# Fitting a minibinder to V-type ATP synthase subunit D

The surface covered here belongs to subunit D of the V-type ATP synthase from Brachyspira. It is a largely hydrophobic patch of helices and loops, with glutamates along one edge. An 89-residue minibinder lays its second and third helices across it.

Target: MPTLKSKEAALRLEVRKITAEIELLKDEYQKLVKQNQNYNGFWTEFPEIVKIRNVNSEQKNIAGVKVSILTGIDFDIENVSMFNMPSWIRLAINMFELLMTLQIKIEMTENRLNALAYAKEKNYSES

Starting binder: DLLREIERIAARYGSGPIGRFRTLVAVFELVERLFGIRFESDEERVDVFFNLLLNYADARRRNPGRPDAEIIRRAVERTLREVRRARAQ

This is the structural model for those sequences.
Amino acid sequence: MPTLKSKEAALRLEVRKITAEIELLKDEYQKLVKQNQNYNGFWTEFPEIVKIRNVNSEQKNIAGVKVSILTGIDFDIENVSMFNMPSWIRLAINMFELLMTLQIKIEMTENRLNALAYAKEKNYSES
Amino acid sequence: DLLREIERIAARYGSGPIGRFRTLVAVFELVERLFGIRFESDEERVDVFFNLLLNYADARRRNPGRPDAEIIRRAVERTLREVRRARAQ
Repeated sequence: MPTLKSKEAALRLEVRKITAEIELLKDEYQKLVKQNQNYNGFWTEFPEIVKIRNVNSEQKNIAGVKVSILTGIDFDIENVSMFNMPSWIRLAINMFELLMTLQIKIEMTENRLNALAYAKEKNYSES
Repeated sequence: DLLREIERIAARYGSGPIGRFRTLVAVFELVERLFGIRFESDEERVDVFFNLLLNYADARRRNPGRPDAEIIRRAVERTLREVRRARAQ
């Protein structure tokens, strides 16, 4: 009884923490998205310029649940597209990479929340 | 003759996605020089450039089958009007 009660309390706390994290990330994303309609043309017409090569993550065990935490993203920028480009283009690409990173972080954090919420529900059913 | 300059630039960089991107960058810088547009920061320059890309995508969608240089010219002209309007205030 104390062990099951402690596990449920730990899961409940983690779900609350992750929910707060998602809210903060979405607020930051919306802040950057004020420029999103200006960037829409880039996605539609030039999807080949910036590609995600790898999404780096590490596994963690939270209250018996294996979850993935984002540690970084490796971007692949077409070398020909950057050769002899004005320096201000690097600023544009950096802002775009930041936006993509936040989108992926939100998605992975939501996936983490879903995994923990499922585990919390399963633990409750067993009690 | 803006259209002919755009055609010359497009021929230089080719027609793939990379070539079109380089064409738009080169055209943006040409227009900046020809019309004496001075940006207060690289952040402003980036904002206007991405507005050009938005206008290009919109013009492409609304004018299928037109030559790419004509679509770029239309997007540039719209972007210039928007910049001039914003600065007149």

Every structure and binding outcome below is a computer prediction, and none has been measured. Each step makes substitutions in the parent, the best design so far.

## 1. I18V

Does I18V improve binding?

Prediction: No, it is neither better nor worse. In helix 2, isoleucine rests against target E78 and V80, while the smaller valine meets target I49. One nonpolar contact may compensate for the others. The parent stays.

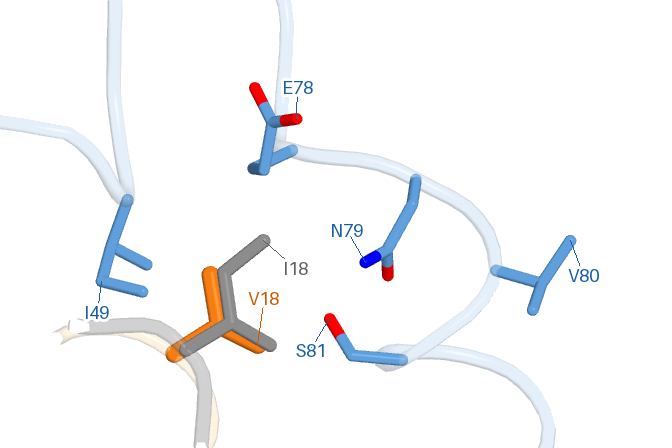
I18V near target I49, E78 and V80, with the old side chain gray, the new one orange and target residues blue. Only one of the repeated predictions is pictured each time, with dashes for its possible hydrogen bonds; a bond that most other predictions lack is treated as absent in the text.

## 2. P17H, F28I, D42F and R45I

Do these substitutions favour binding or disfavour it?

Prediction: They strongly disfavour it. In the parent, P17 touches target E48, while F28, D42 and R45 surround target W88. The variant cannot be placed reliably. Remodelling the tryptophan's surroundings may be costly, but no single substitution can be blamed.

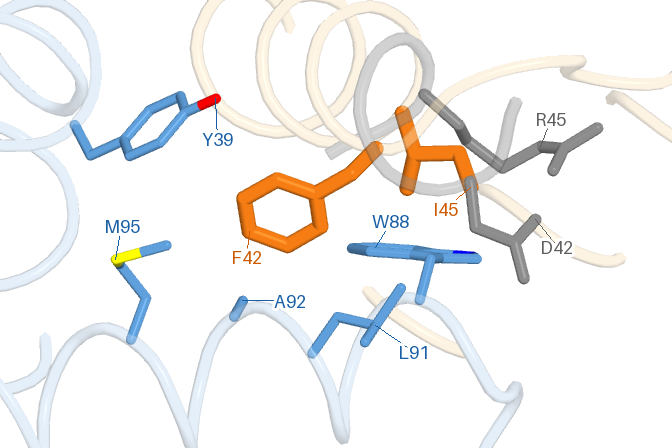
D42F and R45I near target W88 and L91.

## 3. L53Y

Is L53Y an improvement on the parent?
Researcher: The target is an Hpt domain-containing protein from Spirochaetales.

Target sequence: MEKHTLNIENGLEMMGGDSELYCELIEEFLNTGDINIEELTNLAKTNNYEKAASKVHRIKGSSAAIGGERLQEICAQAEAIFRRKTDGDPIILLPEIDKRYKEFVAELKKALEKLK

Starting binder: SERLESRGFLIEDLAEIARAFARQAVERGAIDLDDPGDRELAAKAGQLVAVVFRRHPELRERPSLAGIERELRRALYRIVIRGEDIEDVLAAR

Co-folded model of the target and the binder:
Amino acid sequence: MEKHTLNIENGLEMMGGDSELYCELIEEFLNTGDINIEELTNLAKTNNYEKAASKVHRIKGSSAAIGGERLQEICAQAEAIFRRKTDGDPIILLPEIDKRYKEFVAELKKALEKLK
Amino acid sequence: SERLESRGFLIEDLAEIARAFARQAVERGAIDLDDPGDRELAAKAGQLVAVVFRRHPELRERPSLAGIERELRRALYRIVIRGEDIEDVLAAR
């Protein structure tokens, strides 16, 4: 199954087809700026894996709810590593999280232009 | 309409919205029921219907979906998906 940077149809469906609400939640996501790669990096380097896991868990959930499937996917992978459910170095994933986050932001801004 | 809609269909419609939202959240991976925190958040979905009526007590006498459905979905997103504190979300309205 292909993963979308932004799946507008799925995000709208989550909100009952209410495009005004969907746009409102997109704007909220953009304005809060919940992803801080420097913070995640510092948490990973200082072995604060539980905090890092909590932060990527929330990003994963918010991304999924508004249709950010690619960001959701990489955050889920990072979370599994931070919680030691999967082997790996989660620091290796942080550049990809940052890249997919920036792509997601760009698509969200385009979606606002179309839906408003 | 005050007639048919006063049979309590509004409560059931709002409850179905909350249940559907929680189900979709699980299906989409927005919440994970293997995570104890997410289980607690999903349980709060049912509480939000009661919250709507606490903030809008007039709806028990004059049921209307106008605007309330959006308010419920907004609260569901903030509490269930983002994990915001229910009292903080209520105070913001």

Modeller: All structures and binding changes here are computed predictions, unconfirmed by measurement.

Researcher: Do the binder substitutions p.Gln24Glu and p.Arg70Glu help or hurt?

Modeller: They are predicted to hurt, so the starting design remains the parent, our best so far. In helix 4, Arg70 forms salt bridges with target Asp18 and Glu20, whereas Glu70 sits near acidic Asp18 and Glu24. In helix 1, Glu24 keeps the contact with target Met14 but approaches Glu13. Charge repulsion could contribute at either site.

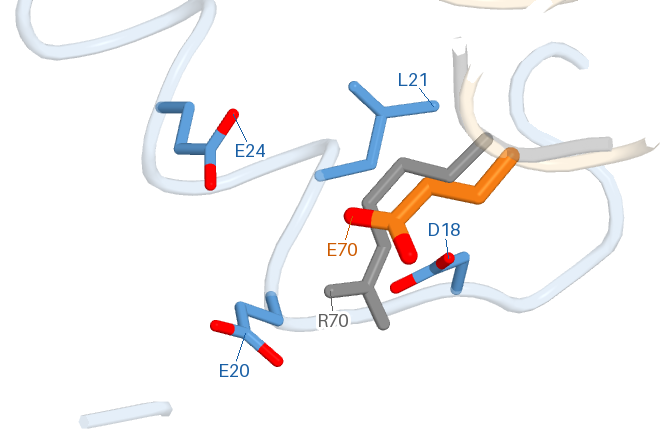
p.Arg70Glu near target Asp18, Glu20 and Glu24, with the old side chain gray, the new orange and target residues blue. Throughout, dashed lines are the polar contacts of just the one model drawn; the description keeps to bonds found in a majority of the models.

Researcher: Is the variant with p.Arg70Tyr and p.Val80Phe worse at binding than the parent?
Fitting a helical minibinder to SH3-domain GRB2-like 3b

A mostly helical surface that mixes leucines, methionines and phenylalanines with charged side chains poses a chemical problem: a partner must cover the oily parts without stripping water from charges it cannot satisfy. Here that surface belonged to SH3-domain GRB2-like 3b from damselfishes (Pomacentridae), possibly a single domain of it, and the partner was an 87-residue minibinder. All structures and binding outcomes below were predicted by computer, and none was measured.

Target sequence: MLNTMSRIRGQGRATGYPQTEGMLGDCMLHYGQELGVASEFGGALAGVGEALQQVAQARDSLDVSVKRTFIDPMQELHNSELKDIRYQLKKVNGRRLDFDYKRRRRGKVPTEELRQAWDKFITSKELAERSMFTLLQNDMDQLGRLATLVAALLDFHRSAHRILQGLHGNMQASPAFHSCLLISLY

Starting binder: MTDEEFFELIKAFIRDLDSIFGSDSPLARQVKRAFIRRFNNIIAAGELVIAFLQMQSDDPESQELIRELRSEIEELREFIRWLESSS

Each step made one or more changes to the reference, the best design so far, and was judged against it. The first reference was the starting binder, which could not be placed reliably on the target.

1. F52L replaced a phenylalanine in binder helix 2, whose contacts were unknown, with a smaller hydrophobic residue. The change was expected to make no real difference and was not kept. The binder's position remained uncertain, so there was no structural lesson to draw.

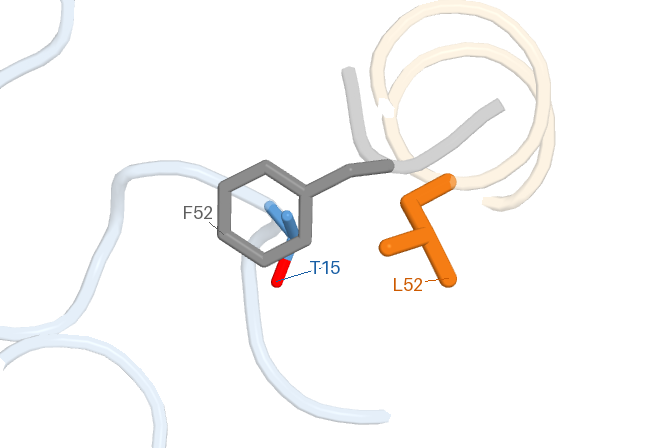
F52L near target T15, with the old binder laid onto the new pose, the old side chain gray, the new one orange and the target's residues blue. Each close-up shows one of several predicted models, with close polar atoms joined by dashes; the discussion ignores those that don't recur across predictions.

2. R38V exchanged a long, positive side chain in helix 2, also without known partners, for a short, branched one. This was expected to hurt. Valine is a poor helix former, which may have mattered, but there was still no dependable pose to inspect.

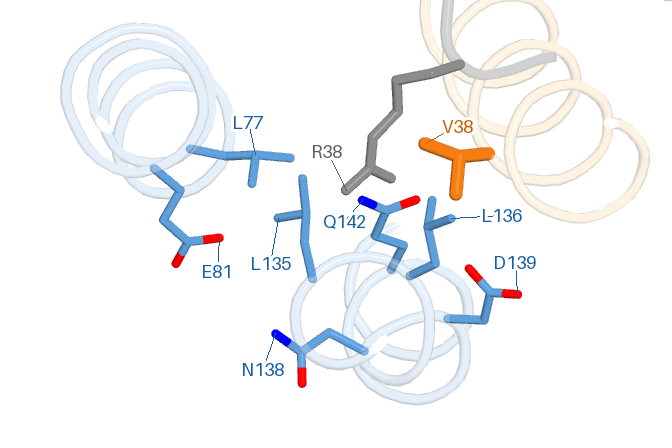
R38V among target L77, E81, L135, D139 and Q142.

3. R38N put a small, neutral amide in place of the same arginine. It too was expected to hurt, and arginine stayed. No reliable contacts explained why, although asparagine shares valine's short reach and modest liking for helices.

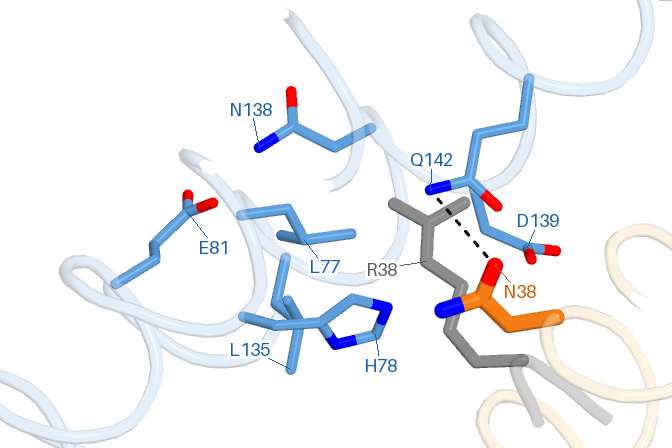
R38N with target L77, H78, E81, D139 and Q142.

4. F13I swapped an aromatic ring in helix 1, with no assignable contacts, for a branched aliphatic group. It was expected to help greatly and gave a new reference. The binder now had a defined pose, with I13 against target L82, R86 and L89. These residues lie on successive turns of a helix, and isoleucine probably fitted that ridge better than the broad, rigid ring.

## Activity:
The answer must hold only the lines from the first line of the data through the line bearing "This is the", returned exactly.

## The completed task:
# Fitting a minibinder to V-type ATP synthase subunit D

The surface covered here belongs to subunit D of the V-type ATP synthase from Brachyspira. It is a largely hydrophobic patch of helices and loops, with glutamates along one edge. An 89-residue minibinder lays its second and third helices across it.

Target: MPTLKSKEAALRLEVRKITAEIELLKDEYQKLVKQNQNYNGFWTEFPEIVKIRNVNSEQKNIAGVKVSILTGIDFDIENVSMFNMPSWIRLAINMFELLMTLQIKIEMTENRLNALAYAKEKNYSES

Starting binder: DLLREIERIAARYGSGPIGRFRTLVAVFELVERLFGIRFESDEERVDVFFNLLLNYADARRRNPGRPDAEIIRRAVERTLREVRRARAQ

This is the structural model for those sequences.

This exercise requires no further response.